I know every movement. Every move he does, I know. Like I made him. I tell him how to do it. And when they learn him something new at school he comes home and shows me; he can write his name. When he does something wrong, I tell him. He doesn’t get let off. He learns from it.
She tried to keep up with the others. Scolded Tracey and locked her in after the first time she stayed out all night. Went down the school to see the teacher when she got a letter about Wayne truanting. Had long talks with Donna and took her to the doctor’s herself to get her put on the Pill, when she started going with that Damon. But if she locked them in they simply went sullen
and silent, pretending to ignore it when she unlocked the door again, then walked out past her as if she was nothing – dirt. It was all battle, with all of them; a losing battle, as she well knew.
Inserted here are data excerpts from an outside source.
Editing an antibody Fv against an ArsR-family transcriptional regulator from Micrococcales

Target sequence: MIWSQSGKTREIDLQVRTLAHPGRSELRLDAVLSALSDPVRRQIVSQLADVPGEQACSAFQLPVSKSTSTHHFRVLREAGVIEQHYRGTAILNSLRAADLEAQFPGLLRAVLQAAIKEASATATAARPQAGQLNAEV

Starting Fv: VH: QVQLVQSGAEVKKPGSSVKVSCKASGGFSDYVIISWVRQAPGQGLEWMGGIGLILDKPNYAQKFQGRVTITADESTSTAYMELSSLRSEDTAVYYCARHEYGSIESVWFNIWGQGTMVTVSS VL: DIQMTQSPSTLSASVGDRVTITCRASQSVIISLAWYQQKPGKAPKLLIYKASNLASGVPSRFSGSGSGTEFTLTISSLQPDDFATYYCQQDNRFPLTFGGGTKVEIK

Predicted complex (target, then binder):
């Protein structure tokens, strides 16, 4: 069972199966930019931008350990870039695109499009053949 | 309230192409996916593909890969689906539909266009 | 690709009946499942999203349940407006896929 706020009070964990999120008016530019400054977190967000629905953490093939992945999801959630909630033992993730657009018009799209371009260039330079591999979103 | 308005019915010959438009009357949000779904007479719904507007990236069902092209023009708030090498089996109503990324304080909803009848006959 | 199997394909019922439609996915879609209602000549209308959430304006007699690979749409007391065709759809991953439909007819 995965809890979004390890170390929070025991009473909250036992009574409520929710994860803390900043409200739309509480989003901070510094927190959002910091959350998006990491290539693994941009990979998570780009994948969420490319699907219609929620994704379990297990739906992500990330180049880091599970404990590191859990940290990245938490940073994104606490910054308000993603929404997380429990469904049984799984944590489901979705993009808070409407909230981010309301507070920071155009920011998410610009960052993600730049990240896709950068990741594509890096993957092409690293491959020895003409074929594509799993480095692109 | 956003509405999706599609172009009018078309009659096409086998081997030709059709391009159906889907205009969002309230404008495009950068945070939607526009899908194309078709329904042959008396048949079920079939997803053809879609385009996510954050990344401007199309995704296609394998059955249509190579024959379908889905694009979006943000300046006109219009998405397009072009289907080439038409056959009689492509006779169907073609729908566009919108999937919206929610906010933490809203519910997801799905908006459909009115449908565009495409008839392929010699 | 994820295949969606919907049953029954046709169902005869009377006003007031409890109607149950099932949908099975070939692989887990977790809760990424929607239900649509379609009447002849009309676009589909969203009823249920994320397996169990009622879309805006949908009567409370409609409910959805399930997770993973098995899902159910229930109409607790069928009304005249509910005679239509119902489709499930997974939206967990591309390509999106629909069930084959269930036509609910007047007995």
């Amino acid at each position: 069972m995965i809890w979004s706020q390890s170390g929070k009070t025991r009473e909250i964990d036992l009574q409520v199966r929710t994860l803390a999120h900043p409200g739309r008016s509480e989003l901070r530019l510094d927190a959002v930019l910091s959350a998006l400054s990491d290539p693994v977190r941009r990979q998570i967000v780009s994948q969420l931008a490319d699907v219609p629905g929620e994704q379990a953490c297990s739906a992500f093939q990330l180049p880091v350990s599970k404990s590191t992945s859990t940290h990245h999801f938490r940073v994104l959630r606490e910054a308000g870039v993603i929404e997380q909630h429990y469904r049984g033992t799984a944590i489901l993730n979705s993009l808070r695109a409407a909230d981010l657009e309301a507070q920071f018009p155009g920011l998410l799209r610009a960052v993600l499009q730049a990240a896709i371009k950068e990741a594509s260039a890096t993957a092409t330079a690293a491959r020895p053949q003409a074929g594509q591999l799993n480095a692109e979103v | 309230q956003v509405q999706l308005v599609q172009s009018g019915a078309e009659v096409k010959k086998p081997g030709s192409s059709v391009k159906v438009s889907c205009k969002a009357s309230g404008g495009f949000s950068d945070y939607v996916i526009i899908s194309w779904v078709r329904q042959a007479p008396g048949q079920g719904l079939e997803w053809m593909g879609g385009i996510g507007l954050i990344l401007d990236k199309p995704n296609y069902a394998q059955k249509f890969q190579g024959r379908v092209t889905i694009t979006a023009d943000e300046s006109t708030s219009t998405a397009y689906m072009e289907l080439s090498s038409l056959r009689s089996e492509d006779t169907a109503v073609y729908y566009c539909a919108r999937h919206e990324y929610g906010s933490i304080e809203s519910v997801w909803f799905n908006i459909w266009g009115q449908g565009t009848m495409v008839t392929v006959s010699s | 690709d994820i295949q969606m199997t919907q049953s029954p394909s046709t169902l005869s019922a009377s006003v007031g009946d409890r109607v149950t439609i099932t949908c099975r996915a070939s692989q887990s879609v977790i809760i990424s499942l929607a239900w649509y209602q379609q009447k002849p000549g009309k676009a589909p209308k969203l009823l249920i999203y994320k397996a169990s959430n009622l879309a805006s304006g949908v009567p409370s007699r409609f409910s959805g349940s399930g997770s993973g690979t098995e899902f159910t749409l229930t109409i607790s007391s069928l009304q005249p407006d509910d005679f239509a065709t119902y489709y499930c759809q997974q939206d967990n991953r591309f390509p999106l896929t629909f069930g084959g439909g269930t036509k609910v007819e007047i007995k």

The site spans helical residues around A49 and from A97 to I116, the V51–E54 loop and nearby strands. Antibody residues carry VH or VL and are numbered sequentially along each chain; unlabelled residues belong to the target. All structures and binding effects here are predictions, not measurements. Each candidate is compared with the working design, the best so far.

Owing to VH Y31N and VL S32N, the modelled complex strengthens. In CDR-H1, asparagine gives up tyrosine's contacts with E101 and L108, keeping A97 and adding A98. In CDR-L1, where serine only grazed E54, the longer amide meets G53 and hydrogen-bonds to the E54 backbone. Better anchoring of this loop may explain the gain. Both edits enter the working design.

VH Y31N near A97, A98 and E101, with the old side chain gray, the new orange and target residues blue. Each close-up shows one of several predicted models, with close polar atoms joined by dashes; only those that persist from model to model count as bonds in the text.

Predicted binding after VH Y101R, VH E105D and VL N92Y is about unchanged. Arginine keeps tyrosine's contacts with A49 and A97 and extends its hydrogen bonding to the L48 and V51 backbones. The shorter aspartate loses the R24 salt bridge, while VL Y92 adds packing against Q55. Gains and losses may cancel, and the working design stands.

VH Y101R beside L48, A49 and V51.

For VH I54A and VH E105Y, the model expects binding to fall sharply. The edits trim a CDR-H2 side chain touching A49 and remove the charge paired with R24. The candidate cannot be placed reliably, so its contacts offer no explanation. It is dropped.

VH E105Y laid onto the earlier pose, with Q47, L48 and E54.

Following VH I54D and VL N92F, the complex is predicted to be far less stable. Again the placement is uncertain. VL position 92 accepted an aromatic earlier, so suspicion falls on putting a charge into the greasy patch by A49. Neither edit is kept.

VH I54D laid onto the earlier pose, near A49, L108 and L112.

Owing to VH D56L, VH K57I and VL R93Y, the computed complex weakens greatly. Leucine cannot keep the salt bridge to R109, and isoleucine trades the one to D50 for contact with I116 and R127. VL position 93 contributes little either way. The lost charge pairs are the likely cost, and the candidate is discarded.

When she controlled one side of her family it went tearing and roaring away like a forest fire in every other direction.
All except for Gary. He loved her. He wanted her. He was hers to control. If she was cross with him, he cried. When the others were in she had her work cut out protecting him, and he clung to her side. If they teased or hurt him it could rouse her to slapping them still, big as they were. When the girls suddenly took a new interest in him and invited him into their room for a lot of whispering and giggling she knew damn well what was going on, and called him out. She slapped him and shut him in her bedroom, then went to deal with a sniggering Donna and Lynda, and a quiet sulky-looking Tracey.
‘You leave him alone. You hear me? He’s a little kid. I know he’s big – but in his mind he’s no more than a little boy just starting infants’. Just keep your nasty ideas to yourself and don’t go mucking about with him. You hear me?’ She slammed the door on them and after a couple of minutes they trooped out sheepishly and went off outside.
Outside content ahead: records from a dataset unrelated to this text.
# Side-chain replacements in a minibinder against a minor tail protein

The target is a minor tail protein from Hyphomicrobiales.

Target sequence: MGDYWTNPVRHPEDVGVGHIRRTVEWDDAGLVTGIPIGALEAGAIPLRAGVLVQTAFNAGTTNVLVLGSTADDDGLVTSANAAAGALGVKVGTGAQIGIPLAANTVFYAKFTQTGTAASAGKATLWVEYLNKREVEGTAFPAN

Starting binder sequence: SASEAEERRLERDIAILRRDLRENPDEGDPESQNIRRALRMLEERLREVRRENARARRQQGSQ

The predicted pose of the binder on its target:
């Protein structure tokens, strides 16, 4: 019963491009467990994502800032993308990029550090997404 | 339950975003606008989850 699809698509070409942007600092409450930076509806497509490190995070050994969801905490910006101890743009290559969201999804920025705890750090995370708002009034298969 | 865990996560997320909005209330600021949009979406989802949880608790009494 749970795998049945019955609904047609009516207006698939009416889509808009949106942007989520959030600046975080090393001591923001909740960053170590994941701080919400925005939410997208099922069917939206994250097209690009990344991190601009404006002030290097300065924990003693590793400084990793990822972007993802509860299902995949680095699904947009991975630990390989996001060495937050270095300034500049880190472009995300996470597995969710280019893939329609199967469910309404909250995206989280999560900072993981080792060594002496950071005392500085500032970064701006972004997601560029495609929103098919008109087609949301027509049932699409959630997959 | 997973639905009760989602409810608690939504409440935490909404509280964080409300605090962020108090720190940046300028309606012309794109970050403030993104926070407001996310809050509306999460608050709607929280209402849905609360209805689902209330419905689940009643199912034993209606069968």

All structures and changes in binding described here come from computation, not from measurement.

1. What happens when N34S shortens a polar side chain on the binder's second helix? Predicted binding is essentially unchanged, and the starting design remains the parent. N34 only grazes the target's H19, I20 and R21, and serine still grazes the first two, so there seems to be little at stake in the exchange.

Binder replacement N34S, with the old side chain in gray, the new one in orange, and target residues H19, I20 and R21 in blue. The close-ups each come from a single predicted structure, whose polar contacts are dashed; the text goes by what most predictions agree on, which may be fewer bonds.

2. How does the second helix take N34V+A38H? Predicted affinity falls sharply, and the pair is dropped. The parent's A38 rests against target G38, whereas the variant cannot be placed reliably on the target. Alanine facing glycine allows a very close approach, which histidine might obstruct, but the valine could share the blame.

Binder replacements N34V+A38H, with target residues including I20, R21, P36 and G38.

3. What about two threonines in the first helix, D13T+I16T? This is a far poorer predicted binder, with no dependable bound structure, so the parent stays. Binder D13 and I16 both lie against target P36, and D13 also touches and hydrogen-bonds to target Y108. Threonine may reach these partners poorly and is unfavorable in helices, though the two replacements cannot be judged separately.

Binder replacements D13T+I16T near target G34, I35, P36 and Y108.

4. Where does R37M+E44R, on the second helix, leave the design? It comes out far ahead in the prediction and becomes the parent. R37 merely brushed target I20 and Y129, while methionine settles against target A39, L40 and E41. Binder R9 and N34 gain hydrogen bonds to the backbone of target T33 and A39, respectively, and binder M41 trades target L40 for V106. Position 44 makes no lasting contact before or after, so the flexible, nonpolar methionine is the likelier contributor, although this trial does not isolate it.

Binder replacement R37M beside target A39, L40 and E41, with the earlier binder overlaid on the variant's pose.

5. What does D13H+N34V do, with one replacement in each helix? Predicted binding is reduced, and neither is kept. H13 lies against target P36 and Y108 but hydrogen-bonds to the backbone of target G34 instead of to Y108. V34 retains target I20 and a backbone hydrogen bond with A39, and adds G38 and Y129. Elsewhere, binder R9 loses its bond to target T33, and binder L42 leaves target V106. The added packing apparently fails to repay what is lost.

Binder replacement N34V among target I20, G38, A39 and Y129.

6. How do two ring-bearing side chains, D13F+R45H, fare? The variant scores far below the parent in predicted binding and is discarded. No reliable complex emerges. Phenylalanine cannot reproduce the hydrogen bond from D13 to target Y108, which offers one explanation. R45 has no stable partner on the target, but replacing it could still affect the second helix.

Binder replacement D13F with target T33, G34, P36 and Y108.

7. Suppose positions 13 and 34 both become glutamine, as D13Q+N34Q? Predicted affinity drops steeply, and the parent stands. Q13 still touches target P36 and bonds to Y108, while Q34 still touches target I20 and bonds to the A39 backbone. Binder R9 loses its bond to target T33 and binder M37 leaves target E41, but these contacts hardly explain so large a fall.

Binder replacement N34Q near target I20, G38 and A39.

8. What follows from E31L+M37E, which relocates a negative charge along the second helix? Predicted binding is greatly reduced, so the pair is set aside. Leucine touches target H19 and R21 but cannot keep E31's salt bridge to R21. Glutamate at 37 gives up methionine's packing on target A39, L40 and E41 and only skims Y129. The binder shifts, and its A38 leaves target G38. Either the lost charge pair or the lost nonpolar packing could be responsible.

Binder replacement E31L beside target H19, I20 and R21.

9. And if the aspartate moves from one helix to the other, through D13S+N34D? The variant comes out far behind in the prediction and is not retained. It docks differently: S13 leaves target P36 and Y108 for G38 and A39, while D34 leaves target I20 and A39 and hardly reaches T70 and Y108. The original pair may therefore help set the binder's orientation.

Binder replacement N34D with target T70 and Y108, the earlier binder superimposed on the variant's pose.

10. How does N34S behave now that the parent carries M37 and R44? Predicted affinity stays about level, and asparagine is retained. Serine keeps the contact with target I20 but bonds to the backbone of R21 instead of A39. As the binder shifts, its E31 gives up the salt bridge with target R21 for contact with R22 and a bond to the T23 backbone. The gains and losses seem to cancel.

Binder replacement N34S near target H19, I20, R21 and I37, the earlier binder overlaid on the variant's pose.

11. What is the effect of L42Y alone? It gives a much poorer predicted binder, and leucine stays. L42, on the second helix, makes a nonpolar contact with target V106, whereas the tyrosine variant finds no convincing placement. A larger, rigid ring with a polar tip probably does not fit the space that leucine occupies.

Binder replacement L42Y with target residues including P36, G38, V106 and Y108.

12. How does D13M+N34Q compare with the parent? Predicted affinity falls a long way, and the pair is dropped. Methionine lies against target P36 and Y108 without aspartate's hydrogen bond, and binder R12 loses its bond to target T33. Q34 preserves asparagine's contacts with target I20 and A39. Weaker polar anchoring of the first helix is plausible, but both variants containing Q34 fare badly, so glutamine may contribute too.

She listened to him crying and throwing himself against the bedroom door. He’d be all right. No one was going to get away with hurting him.
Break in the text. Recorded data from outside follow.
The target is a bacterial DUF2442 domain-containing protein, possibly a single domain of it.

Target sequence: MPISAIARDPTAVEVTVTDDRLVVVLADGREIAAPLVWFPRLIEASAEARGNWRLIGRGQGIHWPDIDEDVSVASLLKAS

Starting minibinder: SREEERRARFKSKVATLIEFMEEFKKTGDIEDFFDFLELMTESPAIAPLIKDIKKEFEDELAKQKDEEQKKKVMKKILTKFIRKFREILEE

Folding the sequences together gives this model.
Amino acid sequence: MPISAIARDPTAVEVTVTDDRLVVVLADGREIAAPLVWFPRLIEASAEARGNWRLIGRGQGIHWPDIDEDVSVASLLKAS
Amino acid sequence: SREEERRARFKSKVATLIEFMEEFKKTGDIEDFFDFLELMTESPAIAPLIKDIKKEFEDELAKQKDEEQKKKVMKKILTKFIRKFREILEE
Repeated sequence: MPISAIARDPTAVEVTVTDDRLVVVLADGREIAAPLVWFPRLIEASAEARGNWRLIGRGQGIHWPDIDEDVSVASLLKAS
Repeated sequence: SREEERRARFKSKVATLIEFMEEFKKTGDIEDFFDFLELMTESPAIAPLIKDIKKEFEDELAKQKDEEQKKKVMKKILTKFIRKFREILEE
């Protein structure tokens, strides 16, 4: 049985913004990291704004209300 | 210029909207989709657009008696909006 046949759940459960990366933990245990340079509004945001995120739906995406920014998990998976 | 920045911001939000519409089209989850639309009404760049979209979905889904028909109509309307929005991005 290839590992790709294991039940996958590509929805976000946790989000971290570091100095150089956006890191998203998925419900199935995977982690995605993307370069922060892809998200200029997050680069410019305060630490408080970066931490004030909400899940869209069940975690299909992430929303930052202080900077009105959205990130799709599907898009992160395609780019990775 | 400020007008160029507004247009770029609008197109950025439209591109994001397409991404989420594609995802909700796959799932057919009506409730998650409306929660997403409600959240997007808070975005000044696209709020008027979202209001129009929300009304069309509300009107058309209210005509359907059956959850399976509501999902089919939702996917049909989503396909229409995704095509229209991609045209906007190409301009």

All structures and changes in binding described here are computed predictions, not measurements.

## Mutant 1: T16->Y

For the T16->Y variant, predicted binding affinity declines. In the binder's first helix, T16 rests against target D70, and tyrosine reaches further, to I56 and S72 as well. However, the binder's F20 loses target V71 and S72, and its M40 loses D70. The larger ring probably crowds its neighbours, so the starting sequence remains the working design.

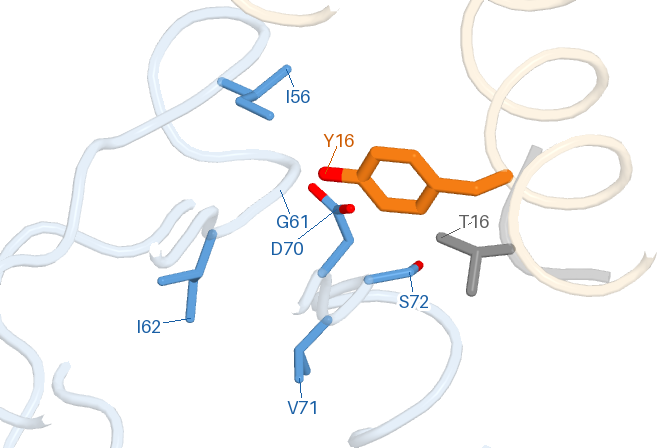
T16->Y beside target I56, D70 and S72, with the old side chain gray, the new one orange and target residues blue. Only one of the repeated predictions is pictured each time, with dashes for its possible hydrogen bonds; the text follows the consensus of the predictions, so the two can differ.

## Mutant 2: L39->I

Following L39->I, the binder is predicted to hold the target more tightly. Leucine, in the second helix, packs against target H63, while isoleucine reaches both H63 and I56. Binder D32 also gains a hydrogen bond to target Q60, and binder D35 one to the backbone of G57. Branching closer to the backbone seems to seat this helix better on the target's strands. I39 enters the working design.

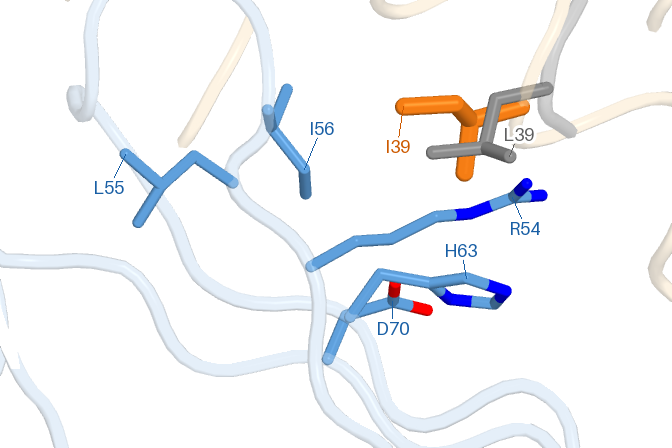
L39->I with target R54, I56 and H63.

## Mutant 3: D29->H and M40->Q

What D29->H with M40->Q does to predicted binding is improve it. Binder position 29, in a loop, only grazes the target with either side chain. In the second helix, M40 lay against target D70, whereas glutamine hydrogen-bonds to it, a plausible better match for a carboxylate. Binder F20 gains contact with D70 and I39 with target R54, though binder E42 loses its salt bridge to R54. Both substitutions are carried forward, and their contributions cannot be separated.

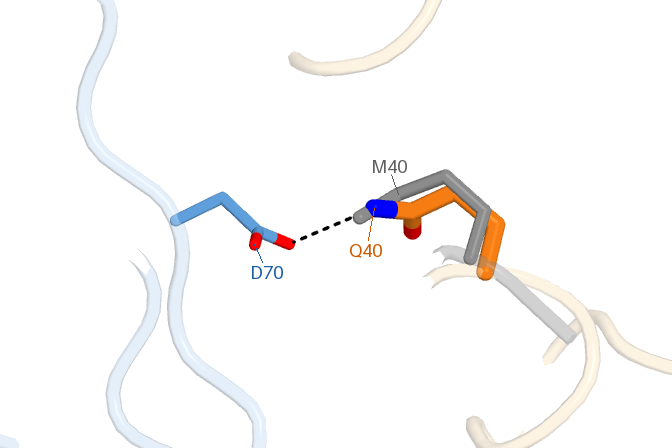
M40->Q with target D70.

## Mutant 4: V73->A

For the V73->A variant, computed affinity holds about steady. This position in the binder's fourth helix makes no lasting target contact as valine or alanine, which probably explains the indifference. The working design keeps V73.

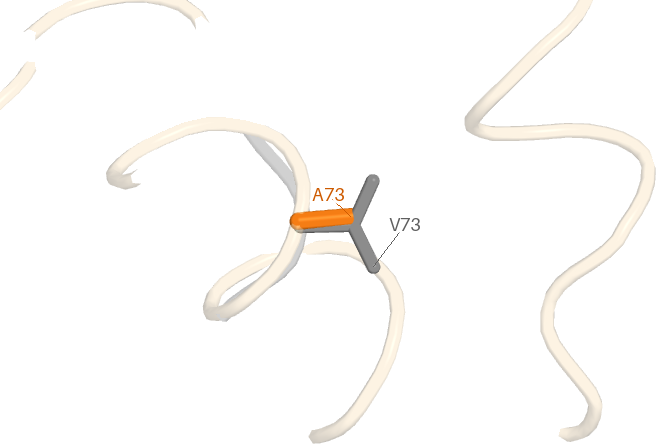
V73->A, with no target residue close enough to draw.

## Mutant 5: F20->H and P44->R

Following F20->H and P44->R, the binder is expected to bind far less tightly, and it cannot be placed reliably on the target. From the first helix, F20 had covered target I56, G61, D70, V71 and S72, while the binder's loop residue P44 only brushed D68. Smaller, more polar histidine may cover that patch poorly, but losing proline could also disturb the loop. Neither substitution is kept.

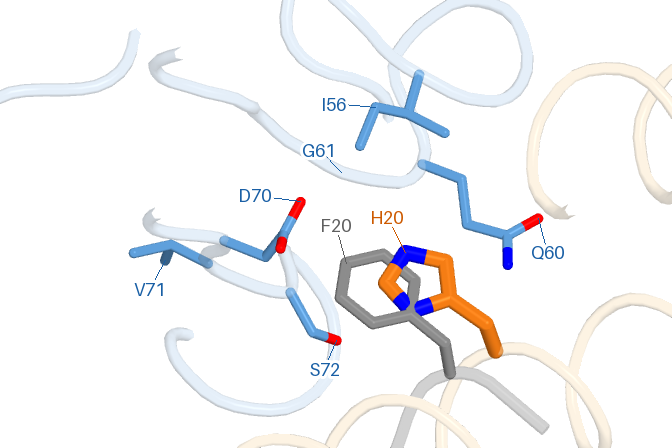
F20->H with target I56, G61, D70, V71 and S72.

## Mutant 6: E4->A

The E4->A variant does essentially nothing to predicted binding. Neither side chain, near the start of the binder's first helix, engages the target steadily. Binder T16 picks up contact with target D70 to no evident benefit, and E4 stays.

After the initial terror and howling, he slumped against the bedroom door, sobbing heartbrokenly. She lit a cigarette and sat at the kitchen table listening as his cries tailed off then restarted with a second wind. He was crying mechanically, perhaps having forgotten why he’d started.
‘Shut it, you thick pillock!’ she shouted. ‘You retard!’ She would look after him. If she had ever heard of him being upset at school she’d have been down there within the hour, ready to do battle. But if she made him cry – as long as she was listening to him – he was all right. She knew she meant him to be all right. It didn’t count.